*** Opening Data for this task ***
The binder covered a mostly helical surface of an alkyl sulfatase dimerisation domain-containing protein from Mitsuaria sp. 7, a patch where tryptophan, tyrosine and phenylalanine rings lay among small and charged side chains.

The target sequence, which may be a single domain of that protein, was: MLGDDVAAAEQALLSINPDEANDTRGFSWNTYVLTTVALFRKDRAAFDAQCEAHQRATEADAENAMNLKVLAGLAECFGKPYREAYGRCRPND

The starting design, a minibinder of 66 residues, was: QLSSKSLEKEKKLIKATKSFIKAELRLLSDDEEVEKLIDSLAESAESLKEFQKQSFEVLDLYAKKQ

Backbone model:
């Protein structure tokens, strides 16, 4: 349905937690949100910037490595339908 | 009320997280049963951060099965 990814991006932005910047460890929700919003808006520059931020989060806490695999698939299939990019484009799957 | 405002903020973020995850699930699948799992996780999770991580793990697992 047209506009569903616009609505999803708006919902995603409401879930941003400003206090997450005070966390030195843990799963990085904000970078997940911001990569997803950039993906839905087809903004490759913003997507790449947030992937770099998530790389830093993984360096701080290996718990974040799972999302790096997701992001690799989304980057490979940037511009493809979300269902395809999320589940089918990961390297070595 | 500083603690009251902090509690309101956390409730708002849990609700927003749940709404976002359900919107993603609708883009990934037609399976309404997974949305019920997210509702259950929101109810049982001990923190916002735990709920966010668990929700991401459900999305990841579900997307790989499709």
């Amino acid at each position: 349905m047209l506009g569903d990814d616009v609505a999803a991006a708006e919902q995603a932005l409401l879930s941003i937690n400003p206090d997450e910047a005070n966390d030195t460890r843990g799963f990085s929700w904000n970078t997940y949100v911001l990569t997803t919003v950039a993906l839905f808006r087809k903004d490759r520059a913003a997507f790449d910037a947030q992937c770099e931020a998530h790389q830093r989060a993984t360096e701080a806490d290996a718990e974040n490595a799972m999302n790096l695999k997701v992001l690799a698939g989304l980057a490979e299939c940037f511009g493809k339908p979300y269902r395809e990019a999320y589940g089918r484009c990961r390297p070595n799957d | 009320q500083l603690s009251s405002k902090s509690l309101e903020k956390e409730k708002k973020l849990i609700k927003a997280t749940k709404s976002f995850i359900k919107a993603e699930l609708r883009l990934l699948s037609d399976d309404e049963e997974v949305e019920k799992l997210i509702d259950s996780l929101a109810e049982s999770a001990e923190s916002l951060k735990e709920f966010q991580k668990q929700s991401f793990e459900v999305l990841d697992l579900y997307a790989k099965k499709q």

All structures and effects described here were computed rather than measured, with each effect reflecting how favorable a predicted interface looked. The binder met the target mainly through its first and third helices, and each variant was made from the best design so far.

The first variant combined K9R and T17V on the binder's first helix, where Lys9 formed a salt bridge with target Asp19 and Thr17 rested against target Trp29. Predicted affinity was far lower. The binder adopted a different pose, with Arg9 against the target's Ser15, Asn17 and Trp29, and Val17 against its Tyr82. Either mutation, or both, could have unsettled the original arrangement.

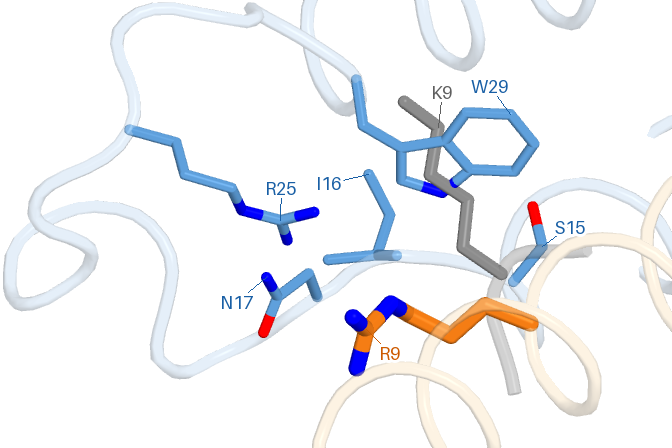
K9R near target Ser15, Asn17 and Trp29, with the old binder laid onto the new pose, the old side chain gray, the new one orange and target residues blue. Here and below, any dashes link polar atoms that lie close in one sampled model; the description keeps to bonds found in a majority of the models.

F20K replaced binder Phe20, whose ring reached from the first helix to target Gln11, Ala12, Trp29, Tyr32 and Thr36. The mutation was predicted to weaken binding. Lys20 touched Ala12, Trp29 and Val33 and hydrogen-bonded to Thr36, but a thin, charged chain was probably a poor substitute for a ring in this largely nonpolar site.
*** Closing Data for this task ***
■ **How to complete this task**:
All lines in the records that contain "design" are to be copied and returned.

■ **Task result**:
The starting design, a minibinder of 66 residues, was: QLSSKSLEKEKKLIKATKSFIKAELRLLSDDEEVEKLIDSLAESAESLKEFQKQSFEVLDLYAKKQ
All structures and effects described here were computed rather than measured, with each effect reflecting how favorable a predicted interface looked. The binder met the target mainly through its first and third helices, and each variant was made from the best design so far.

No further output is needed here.